Goal of the exercise: No pictures go into the copy. Write out every line below exactly.

Stored items:
·····

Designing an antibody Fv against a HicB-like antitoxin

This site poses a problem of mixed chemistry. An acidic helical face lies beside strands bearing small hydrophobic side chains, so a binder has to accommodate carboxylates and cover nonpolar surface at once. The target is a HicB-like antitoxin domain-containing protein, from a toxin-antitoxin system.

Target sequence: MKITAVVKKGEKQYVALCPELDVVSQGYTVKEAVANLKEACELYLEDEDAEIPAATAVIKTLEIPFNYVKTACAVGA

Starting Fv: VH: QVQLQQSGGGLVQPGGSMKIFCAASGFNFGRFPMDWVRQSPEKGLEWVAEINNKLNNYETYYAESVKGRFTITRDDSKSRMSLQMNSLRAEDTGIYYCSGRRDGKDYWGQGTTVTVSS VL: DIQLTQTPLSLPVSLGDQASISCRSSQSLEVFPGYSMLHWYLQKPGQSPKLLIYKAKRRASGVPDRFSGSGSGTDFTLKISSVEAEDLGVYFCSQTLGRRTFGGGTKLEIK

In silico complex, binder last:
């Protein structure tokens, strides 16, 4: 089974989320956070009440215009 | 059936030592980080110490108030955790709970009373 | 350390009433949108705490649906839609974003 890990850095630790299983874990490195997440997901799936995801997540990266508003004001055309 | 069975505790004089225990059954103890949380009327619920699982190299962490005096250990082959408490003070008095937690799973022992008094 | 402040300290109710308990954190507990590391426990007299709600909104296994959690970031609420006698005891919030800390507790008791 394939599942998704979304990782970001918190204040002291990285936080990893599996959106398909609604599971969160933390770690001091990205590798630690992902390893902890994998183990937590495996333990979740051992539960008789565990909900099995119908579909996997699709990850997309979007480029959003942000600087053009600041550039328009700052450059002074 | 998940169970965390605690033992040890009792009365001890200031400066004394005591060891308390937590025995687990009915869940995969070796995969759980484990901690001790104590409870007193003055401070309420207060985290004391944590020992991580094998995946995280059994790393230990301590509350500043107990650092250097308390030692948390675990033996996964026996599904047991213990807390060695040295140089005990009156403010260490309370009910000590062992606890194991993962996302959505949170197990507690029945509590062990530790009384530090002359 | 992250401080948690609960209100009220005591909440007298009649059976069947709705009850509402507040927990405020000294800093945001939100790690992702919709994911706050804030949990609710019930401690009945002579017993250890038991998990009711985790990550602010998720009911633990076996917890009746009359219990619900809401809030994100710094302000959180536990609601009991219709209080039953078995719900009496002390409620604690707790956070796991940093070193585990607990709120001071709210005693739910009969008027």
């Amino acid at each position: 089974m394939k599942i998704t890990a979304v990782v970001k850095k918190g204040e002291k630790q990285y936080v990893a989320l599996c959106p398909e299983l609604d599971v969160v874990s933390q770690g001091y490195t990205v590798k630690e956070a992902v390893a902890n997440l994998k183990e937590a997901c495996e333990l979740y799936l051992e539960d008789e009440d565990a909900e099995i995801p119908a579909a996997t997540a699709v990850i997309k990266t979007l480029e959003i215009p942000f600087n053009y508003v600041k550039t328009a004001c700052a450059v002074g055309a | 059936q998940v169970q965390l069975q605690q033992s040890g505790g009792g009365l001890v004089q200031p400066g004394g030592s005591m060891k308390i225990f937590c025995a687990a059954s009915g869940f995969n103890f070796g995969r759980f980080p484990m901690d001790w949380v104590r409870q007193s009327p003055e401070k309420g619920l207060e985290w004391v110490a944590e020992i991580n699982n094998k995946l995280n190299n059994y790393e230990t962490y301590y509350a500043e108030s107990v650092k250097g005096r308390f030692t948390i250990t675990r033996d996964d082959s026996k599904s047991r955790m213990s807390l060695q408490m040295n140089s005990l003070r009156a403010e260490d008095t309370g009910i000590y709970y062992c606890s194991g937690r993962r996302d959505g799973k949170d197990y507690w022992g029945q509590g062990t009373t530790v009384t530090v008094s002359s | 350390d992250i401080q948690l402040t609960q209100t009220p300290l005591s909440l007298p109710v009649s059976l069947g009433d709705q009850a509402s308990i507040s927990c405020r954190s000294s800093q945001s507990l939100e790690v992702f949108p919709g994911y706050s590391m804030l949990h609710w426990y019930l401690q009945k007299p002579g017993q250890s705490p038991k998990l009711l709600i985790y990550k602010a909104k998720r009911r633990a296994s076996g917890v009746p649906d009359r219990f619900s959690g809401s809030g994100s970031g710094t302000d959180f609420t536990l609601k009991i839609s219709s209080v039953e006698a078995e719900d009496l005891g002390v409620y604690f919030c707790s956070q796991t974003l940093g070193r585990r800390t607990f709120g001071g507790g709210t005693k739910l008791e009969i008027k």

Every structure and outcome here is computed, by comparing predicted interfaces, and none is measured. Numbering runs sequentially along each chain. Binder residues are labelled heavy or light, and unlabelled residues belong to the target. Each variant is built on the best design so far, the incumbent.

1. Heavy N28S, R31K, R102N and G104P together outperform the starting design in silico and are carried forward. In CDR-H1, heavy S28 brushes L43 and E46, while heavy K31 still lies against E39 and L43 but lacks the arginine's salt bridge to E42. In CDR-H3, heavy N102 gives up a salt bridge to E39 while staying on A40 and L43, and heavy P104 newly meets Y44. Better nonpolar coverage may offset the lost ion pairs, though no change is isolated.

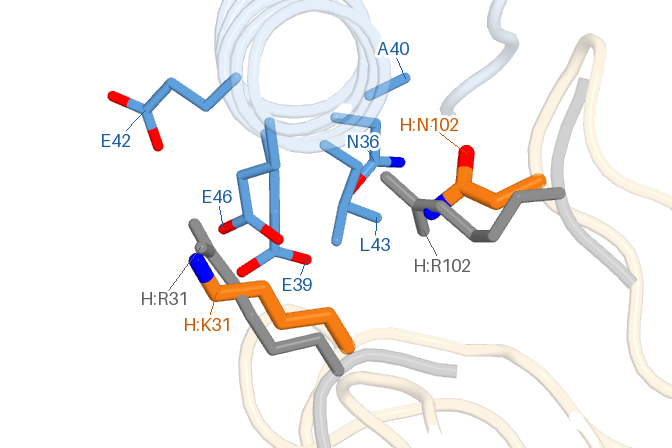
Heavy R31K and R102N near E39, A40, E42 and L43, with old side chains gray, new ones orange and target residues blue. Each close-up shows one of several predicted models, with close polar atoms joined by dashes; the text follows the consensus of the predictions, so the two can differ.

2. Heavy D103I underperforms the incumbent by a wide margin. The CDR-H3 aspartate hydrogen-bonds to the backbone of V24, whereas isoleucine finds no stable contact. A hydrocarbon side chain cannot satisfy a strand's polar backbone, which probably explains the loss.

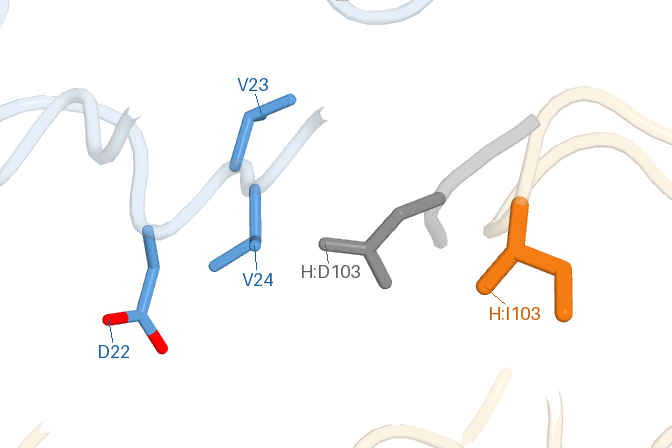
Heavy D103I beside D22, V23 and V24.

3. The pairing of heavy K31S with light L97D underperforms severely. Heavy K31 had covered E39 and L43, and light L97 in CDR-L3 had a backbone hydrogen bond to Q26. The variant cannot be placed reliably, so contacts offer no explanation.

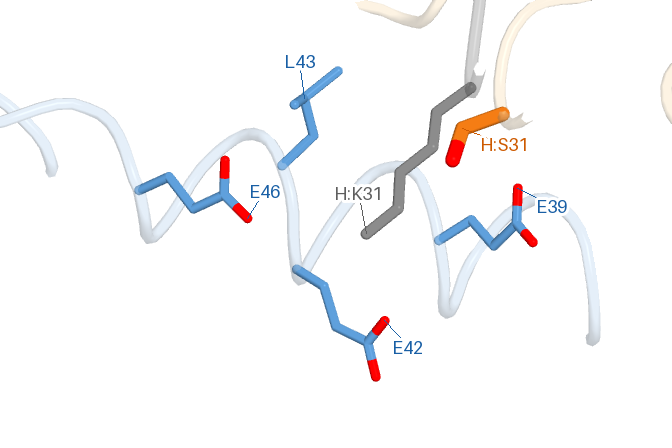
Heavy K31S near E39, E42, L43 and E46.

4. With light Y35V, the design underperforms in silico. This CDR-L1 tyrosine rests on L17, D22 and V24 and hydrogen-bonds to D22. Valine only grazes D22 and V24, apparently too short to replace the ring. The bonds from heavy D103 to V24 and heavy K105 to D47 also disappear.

·····

Solved exercise:
Designing an antibody Fv against a HicB-like antitoxin

This site poses a problem of mixed chemistry. An acidic helical face lies beside strands bearing small hydrophobic side chains, so a binder has to accommodate carboxylates and cover nonpolar surface at once. The target is a HicB-like antitoxin domain-containing protein, from a toxin-antitoxin system.

Target sequence: MKITAVVKKGEKQYVALCPELDVVSQGYTVKEAVANLKEACELYLEDEDAEIPAATAVIKTLEIPFNYVKTACAVGA

Starting Fv: VH: QVQLQQSGGGLVQPGGSMKIFCAASGFNFGRFPMDWVRQSPEKGLEWVAEINNKLNNYETYYAESVKGRFTITRDDSKSRMSLQMNSLRAEDTGIYYCSGRRDGKDYWGQGTTVTVSS VL: DIQLTQTPLSLPVSLGDQASISCRSSQSLEVFPGYSMLHWYLQKPGQSPKLLIYKAKRRASGVPDRFSGSGSGTDFTLKISSVEAEDLGVYFCSQTLGRRTFGGGTKLEIK

In silico complex, binder last:
């Protein structure tokens, strides 16, 4: 089974989320956070009440215009 | 059936030592980080110490108030955790709970009373 | 350390009433949108705490649906839609974003 890990850095630790299983874990490195997440997901799936995801997540990266508003004001055309 | 069975505790004089225990059954103890949380009327619920699982190299962490005096250990082959408490003070008095937690799973022992008094 | 402040300290109710308990954190507990590391426990007299709600909104296994959690970031609420006698005891919030800390507790008791 394939599942998704979304990782970001918190204040002291990285936080990893599996959106398909609604599971969160933390770690001091990205590798630690992902390893902890994998183990937590495996333990979740051992539960008789565990909900099995119908579909996997699709990850997309979007480029959003942000600087053009600041550039328009700052450059002074 | 998940169970965390605690033992040890009792009365001890200031400066004394005591060891308390937590025995687990009915869940995969070796995969759980484990901690001790104590409870007193003055401070309420207060985290004391944590020992991580094998995946995280059994790393230990301590509350500043107990650092250097308390030692948390675990033996996964026996599904047991213990807390060695040295140089005990009156403010260490309370009910000590062992606890194991993962996302959505949170197990507690029945509590062990530790009384530090002359 | 992250401080948690609960209100009220005591909440007298009649059976069947709705009850509402507040927990405020000294800093945001939100790690992702919709994911706050804030949990609710019930401690009945002579017993250890038991998990009711985790990550602010998720009911633990076996917890009746009359219990619900809401809030994100710094302000959180536990609601009991219709209080039953078995719900009496002390409620604690707790956070796991940093070193585990607990709120001071709210005693739910009969008027």
């Amino acid at each position: 089974m394939k599942i998704t890990a979304v990782v970001k850095k918190g204040e002291k630790q990285y936080v990893a989320l599996c959106p398909e299983l609604d599971v969160v874990s933390q770690g001091y490195t990205v590798k630690e956070a992902v390893a902890n997440l994998k183990e937590a997901c495996e333990l979740y799936l051992e539960d008789e009440d565990a909900e099995i995801p119908a579909a996997t997540a699709v990850i997309k990266t979007l480029e959003i215009p942000f600087n053009y508003v600041k550039t328009a004001c700052a450059v002074g055309a | 059936q998940v169970q965390l069975q605690q033992s040890g505790g009792g009365l001890v004089q200031p400066g004394g030592s005591m060891k308390i225990f937590c025995a687990a059954s009915g869940f995969n103890f070796g995969r759980f980080p484990m901690d001790w949380v104590r409870q007193s009327p003055e401070k309420g619920l207060e985290w004391v110490a944590e020992i991580n699982n094998k995946l995280n190299n059994y790393e230990t962490y301590y509350a500043e108030s107990v650092k250097g005096r308390f030692t948390i250990t675990r033996d996964d082959s026996k599904s047991r955790m213990s807390l060695q408490m040295n140089s005990l003070r009156a403010e260490d008095t309370g009910i000590y709970y062992c606890s194991g937690r993962r996302d959505g799973k949170d197990y507690w022992g029945q509590g062990t009373t530790v009384t530090v008094s002359s | 350390d992250i401080q948690l402040t609960q209100t009220p300290l005591s909440l007298p109710v009649s059976l069947g009433d709705q009850a509402s308990i507040s927990c405020r954190s000294s800093q945001s507990l939100e790690v992702f949108p919709g994911y706050s590391m804030l949990h609710w426990y019930l401690q009945k007299p002579g017993q250890s705490p038991k998990l009711l709600i985790y990550k602010a909104k998720r009911r633990a296994s076996g917890v009746p649906d009359r219990f619900s959690g809401s809030g994100s970031g710094t302000d959180f609420t536990l609601k009991i839609s219709s209080v039953e006698a078995e719900d009496l005891g002390v409620y604690f919030c707790s956070q796991t974003l940093g070193r585990r800390t607990f709120g001071g507790g709210t005693k739910l008791e009969i008027k």

Every structure and outcome here is computed, by comparing predicted interfaces, and none is measured. Numbering runs sequentially along each chain. Binder residues are labelled heavy or light, and unlabelled residues belong to the target. Each variant is built on the best design so far, the incumbent.

1. Heavy N28S, R31K, R102N and G104P together outperform the starting design in silico and are carried forward. In CDR-H1, heavy S28 brushes L43 and E46, while heavy K31 still lies against E39 and L43 but lacks the arginine's salt bridge to E42. In CDR-H3, heavy N102 gives up a salt bridge to E39 while staying on A40 and L43, and heavy P104 newly meets Y44. Better nonpolar coverage may offset the lost ion pairs, though no change is isolated.

Heavy R31K and R102N near E39, A40, E42 and L43, with old side chains gray, new ones orange and target residues blue. Each close-up shows one of several predicted models, with close polar atoms joined by dashes; the text follows the consensus of the predictions, so the two can differ.

2. Heavy D103I underperforms the incumbent by a wide margin. The CDR-H3 aspartate hydrogen-bonds to the backbone of V24, whereas isoleucine finds no stable contact. A hydrocarbon side chain cannot satisfy a strand's polar backbone, which probably explains the loss.

Heavy D103I beside D22, V23 and V24.

3. The pairing of heavy K31S with light L97D underperforms severely. Heavy K31 had covered E39 and L43, and light L97 in CDR-L3 had a backbone hydrogen bond to Q26. The variant cannot be placed reliably, so contacts offer no explanation.

Heavy K31S near E39, E42, L43 and E46.

4. With light Y35V, the design underperforms in silico. This CDR-L1 tyrosine rests on L17, D22 and V24 and hydrogen-bonds to D22. Valine only grazes D22 and V24, apparently too short to replace the ring. The bonds from heavy D103 to V24 and heavy K105 to D47 also disappear.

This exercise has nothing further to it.